- _What is needed_
Go through the entries one line at a time, and gather every line that has the word "Amino".
________________________________________
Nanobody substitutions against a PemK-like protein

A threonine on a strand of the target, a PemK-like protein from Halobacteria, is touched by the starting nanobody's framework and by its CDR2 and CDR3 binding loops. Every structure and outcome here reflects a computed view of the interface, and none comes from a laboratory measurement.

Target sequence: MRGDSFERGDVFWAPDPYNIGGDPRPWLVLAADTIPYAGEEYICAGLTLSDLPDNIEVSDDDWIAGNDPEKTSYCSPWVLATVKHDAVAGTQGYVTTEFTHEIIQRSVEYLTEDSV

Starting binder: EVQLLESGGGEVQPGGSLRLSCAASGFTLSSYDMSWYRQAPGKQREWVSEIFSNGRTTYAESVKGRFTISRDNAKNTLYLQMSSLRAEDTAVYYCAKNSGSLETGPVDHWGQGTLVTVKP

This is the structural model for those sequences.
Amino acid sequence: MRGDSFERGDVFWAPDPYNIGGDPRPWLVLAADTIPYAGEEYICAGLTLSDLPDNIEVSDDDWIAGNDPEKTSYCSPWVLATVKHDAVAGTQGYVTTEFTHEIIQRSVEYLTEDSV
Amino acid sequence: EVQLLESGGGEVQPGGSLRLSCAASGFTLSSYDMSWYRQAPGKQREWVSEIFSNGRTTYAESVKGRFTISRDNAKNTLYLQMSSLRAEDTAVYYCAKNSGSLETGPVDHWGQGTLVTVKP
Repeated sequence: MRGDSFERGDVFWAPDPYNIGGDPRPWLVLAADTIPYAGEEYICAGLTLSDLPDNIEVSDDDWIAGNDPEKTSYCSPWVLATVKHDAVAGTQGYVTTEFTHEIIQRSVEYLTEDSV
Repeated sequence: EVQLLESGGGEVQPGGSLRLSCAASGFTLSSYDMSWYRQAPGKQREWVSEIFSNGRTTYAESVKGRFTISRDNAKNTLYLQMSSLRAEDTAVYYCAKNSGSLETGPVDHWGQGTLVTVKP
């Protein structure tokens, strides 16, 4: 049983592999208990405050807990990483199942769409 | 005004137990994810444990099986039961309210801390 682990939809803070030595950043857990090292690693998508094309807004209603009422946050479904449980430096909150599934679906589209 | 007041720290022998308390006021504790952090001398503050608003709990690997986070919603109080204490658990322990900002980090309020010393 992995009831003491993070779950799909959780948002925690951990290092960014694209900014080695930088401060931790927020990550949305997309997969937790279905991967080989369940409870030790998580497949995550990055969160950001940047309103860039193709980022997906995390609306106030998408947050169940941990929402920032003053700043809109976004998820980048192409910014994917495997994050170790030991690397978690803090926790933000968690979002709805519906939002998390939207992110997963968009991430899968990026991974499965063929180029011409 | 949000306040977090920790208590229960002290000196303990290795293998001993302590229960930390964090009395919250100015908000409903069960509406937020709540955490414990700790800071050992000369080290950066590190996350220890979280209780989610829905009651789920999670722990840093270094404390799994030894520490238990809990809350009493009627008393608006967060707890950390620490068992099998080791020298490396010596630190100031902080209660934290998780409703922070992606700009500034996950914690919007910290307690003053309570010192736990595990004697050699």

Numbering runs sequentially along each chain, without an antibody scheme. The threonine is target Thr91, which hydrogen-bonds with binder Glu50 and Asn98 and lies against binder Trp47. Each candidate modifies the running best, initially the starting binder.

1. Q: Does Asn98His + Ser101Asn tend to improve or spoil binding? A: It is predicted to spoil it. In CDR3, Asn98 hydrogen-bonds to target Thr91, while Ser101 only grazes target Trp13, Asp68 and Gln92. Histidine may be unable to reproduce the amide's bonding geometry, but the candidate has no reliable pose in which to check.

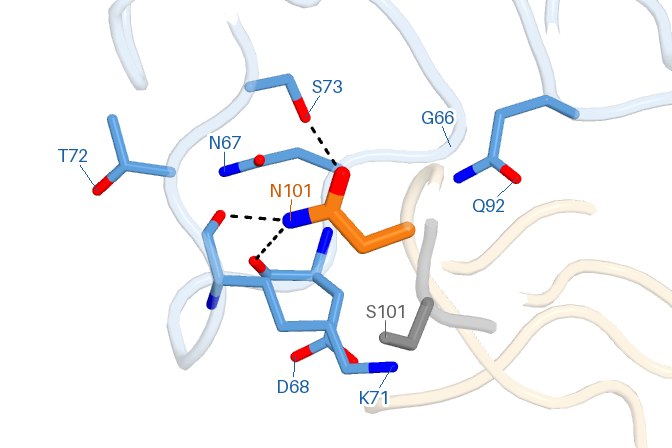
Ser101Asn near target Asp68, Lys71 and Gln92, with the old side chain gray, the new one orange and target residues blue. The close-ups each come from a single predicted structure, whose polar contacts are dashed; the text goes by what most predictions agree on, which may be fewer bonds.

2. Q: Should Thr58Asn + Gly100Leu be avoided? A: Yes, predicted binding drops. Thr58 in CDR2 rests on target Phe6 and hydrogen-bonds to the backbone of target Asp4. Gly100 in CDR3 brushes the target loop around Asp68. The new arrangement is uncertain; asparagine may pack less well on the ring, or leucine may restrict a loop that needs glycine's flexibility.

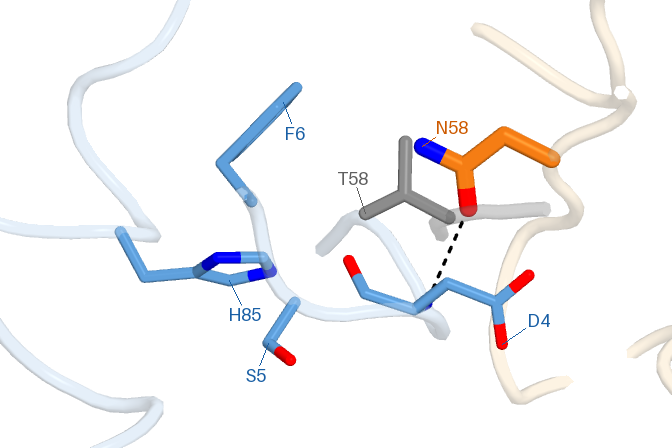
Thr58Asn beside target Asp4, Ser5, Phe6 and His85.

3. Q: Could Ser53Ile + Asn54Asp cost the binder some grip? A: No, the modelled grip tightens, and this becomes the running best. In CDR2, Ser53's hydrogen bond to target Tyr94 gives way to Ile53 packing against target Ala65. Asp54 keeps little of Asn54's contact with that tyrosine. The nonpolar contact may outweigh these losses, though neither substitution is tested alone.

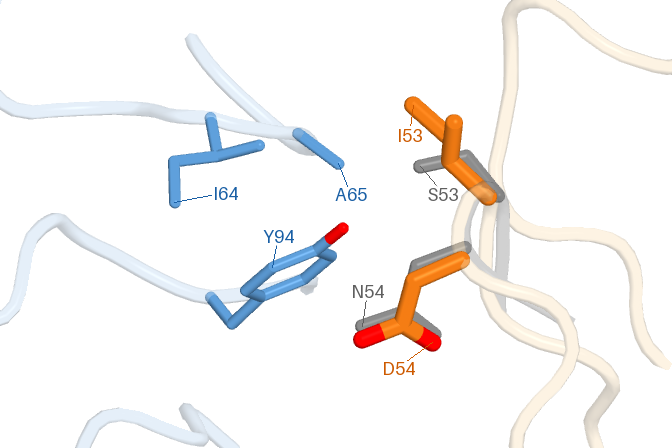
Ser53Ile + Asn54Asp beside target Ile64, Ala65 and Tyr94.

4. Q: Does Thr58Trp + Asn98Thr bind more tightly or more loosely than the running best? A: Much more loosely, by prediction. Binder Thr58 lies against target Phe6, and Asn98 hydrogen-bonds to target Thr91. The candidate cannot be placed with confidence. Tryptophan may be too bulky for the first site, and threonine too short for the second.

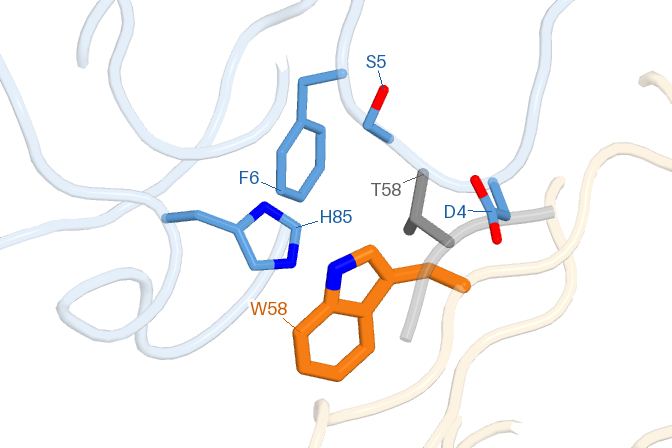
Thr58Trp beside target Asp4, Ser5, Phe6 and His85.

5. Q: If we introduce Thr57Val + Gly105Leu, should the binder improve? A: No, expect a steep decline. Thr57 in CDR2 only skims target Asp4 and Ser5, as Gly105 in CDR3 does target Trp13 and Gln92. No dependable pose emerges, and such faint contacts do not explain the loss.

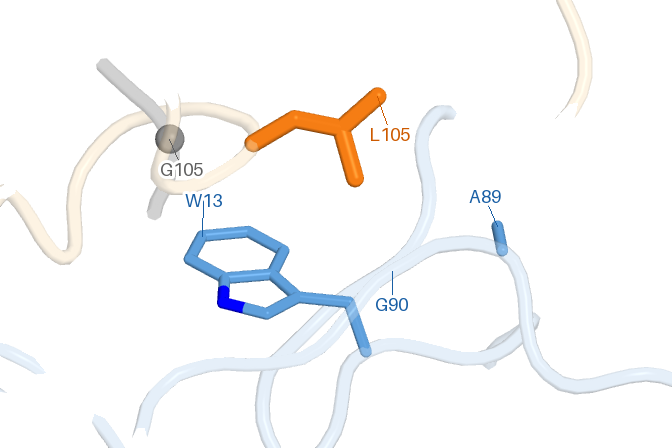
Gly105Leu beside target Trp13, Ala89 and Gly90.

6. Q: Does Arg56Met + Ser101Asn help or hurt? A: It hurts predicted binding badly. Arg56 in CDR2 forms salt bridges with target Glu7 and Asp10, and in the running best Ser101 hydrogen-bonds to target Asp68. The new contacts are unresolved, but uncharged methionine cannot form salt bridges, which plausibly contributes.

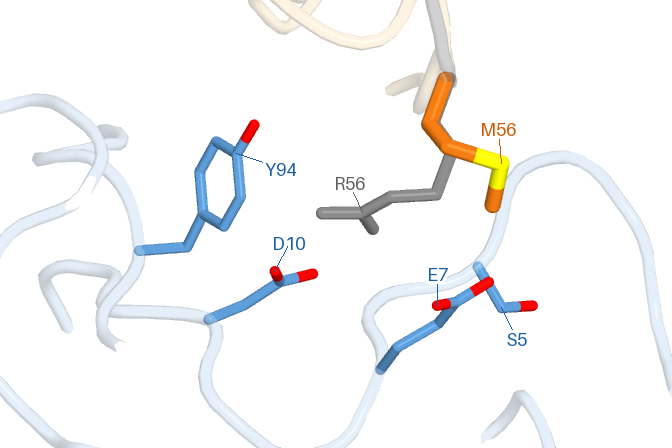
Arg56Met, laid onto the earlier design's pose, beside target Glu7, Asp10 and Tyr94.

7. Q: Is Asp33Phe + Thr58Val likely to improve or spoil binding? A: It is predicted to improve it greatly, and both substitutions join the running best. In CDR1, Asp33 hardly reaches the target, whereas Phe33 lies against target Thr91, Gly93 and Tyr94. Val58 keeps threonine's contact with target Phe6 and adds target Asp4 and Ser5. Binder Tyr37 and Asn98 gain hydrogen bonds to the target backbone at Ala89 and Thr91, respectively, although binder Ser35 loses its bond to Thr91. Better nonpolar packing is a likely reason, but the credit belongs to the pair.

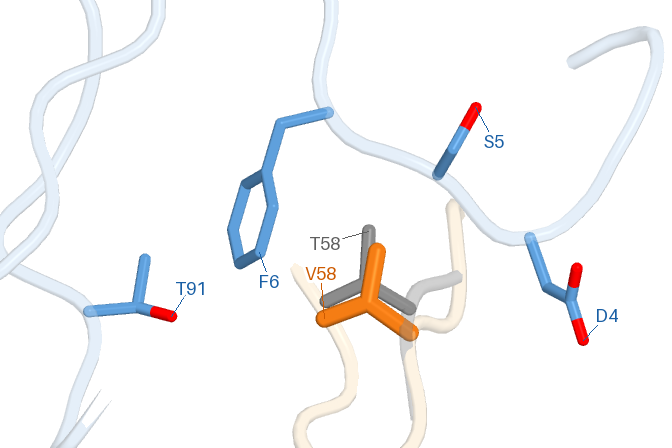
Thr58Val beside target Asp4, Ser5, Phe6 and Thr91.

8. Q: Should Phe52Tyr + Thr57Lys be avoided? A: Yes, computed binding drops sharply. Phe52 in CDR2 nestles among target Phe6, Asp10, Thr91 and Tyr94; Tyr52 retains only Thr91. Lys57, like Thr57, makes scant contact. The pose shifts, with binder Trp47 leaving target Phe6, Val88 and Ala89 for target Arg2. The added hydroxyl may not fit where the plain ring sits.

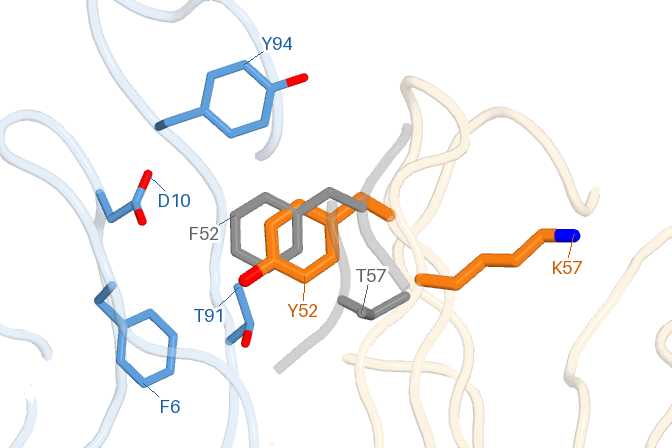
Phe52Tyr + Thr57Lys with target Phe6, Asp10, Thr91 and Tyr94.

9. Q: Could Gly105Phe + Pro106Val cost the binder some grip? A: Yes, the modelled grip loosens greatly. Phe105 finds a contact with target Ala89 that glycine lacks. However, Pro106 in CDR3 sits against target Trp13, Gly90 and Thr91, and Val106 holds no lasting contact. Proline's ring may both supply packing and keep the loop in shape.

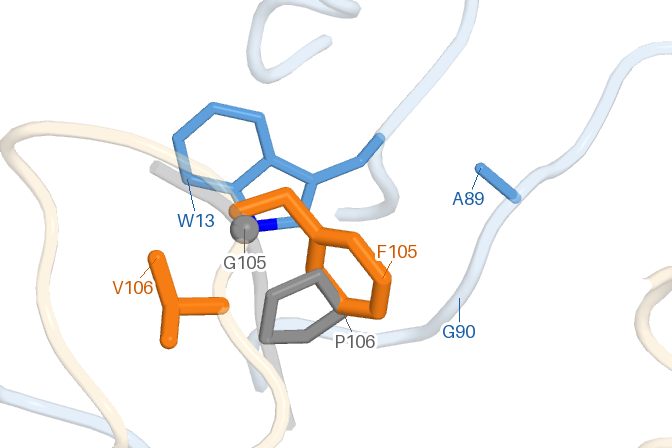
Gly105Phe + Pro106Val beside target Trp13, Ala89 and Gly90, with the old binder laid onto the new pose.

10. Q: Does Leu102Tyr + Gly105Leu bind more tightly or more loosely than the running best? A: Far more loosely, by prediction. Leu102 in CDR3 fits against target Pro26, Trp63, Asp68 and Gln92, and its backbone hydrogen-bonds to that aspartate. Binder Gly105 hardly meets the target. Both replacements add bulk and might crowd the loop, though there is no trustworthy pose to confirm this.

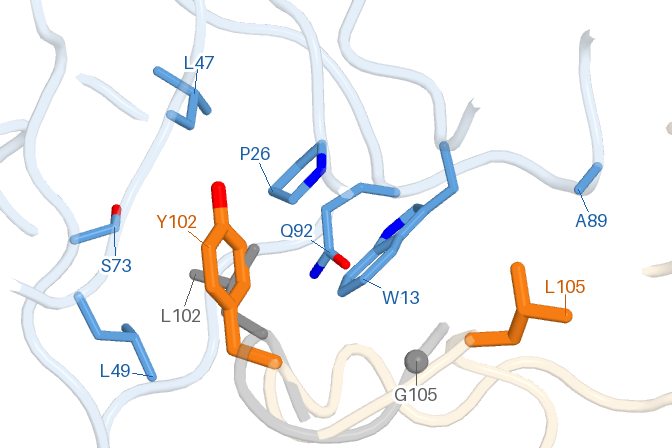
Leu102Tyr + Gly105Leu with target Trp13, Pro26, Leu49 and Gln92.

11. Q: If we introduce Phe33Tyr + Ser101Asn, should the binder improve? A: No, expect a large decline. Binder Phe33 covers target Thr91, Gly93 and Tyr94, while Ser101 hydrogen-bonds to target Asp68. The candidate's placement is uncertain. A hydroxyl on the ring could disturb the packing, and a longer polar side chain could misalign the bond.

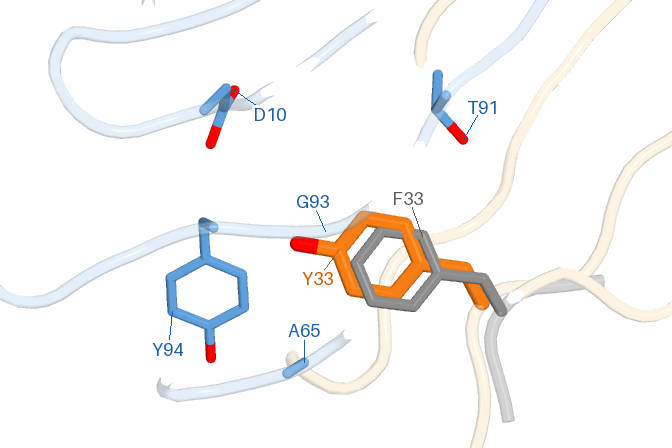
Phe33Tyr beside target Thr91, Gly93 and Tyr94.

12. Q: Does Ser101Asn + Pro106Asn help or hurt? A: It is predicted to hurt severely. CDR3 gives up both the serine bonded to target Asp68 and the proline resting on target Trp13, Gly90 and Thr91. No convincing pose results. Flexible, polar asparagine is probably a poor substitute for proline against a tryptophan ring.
________________________________________
- _Exercise output_
Amino acid sequence: MRGDSFERGDVFWAPDPYNIGGDPRPWLVLAADTIPYAGEEYICAGLTLSDLPDNIEVSDDDWIAGNDPEKTSYCSPWVLATVKHDAVAGTQGYVTTEFTHEIIQRSVEYLTEDSV
Amino acid sequence: EVQLLESGGGEVQPGGSLRLSCAASGFTLSSYDMSWYRQAPGKQREWVSEIFSNGRTTYAESVKGRFTISRDNAKNTLYLQMSSLRAEDTAVYYCAKNSGSLETGPVDHWGQGTLVTVKP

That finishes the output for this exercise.